[[ DATA EXTRACT open ]]
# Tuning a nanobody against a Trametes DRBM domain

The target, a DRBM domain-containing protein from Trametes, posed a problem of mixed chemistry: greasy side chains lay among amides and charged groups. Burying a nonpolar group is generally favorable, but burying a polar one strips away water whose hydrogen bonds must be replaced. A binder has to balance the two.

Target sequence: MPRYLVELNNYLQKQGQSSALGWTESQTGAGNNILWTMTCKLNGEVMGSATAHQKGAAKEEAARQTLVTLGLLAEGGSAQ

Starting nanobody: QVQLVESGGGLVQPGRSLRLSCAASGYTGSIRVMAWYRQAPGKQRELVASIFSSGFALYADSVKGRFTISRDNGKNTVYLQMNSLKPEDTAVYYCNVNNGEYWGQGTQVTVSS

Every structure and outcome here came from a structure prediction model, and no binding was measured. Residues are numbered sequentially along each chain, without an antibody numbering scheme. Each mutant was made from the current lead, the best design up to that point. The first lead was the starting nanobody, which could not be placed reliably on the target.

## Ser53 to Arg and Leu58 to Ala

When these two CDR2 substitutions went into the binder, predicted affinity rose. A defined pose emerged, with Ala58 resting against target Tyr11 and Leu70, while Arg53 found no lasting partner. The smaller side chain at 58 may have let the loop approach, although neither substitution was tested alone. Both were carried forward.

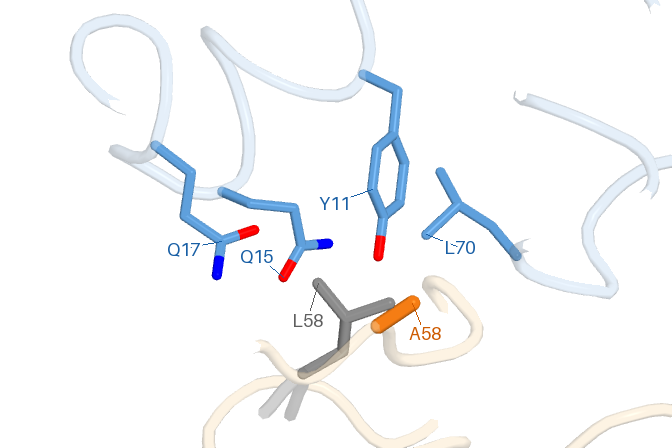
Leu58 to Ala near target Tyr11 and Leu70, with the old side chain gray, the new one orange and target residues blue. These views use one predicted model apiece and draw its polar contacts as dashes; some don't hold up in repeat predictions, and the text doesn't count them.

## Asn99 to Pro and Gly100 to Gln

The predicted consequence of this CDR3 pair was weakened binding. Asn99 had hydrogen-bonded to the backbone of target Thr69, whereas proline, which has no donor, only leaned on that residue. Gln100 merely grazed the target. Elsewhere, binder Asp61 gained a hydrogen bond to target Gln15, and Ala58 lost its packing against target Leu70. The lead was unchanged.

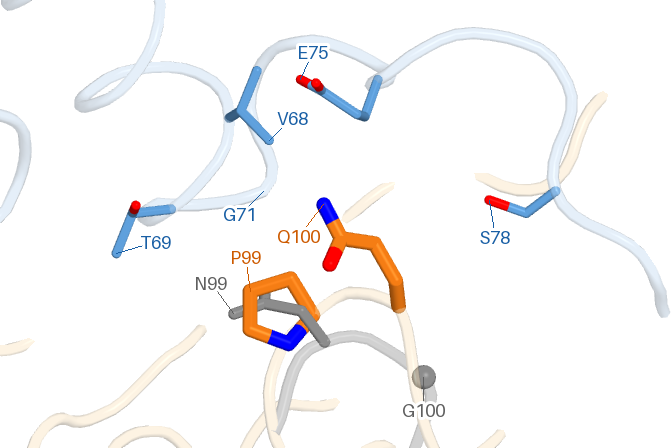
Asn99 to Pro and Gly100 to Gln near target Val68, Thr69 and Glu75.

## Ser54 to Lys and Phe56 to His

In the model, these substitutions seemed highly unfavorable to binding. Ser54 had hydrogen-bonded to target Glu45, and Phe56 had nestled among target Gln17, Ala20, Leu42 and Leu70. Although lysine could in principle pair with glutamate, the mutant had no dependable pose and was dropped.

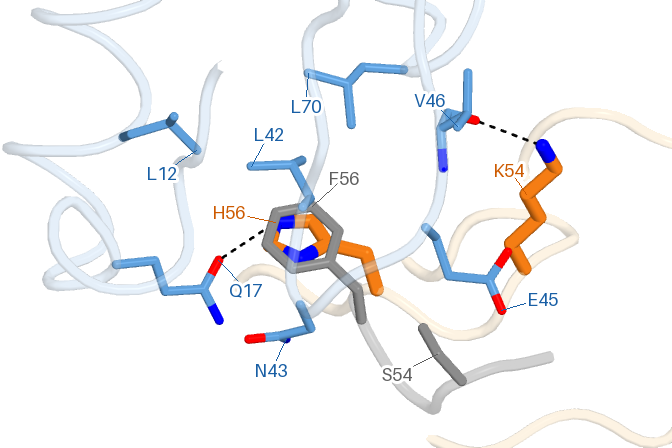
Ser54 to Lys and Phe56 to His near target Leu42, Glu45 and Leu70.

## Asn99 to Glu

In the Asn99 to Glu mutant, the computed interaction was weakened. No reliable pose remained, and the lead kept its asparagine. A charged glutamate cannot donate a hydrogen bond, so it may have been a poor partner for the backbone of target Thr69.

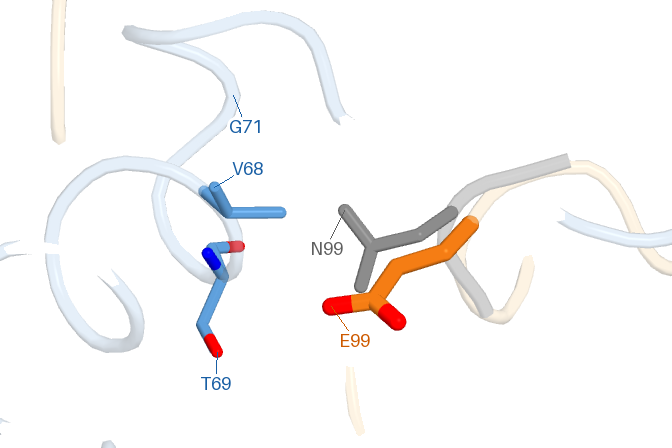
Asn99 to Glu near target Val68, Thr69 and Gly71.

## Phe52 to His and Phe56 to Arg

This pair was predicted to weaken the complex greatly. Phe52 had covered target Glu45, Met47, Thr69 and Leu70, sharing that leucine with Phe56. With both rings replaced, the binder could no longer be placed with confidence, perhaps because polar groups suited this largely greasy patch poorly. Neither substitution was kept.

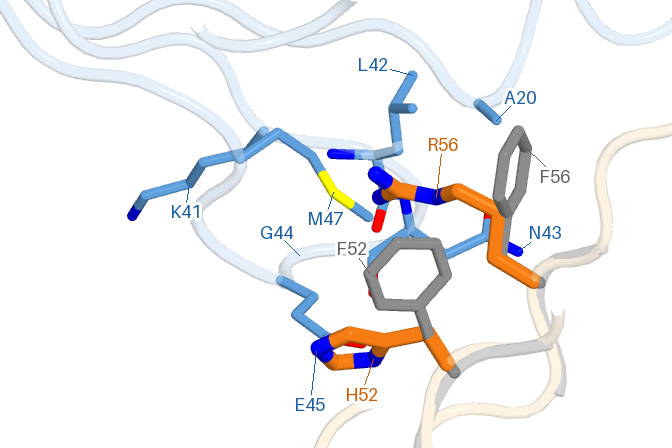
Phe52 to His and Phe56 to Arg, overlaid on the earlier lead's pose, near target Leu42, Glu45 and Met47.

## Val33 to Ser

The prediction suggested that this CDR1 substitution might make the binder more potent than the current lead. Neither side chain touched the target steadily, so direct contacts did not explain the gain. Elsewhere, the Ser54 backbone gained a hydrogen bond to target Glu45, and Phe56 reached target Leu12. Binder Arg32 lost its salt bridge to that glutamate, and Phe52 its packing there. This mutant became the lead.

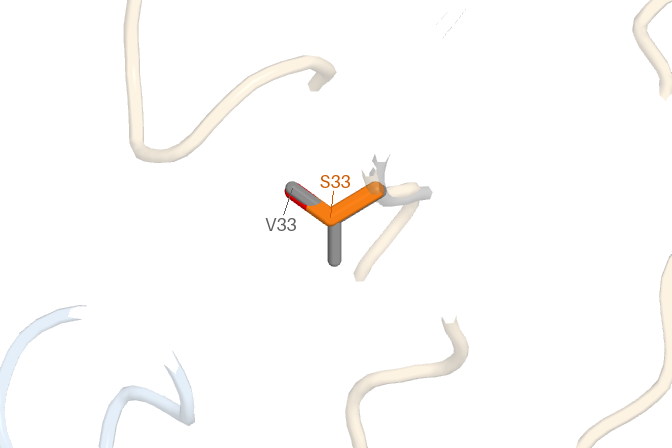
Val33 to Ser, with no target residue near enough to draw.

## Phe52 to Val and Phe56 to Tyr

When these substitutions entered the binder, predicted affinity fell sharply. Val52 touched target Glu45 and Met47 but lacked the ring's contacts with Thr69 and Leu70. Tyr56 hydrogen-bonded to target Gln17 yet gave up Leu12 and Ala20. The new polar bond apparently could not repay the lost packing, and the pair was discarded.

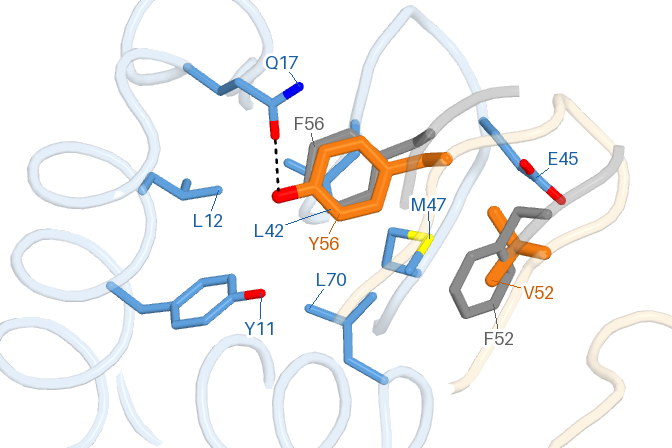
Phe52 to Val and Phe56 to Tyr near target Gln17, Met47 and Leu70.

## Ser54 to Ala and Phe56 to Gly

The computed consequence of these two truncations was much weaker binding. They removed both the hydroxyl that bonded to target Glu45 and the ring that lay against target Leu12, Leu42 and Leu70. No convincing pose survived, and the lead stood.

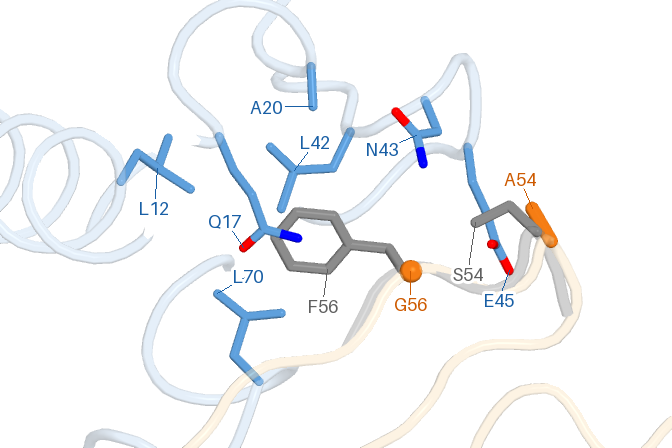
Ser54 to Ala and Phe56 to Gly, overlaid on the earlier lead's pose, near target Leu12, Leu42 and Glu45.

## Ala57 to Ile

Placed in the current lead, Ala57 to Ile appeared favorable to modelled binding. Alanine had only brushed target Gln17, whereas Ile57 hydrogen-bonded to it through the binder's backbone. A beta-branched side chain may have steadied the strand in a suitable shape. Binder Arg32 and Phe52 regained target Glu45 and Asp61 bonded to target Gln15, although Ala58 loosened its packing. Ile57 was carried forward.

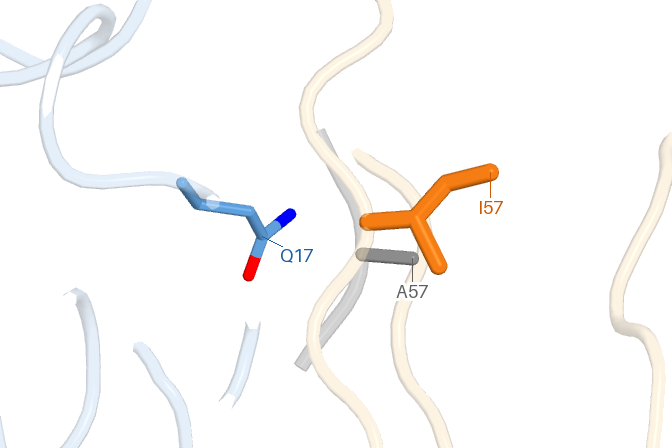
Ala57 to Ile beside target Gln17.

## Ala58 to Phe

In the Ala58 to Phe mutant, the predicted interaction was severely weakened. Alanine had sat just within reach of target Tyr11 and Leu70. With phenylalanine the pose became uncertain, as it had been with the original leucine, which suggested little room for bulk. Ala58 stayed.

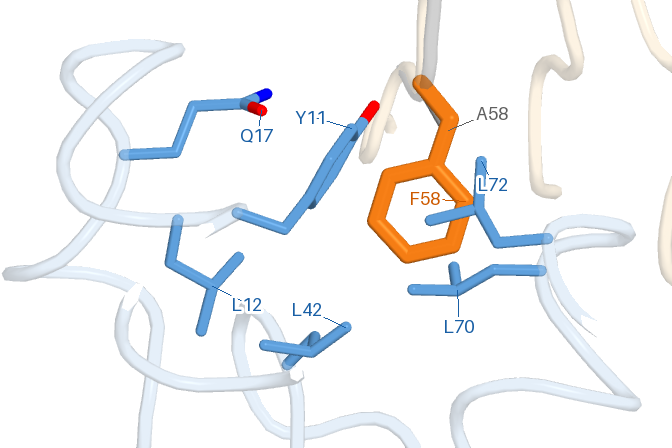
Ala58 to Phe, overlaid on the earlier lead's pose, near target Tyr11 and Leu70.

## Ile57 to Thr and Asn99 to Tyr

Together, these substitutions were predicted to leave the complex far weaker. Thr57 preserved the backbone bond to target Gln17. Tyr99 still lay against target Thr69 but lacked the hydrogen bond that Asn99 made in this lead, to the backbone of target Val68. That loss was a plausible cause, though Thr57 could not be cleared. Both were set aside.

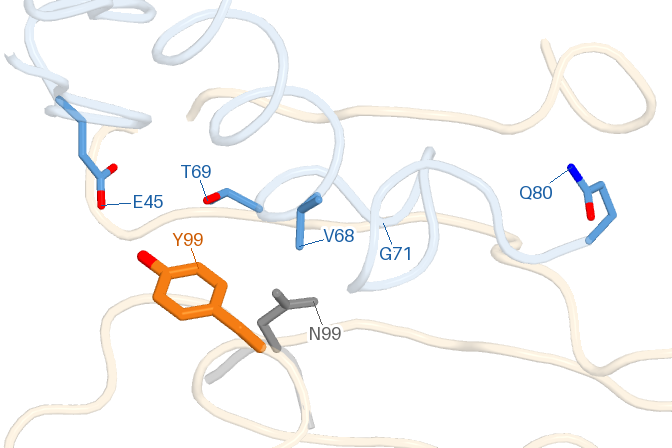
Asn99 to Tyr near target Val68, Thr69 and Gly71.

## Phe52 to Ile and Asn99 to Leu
[[ DATA EXTRACT closed ]]
Scan the data above and copy every line with "draw" in it.

→ **SOLUTION FOR THIS PROBLEM**:
Leu58 to Ala near target Tyr11 and Leu70, with the old side chain gray, the new one orange and target residues blue. These views use one predicted model apiece and draw its polar contacts as dashes; some don't hold up in repeat predictions, and the text doesn't count them.
Val33 to Ser, with no target residue near enough to draw.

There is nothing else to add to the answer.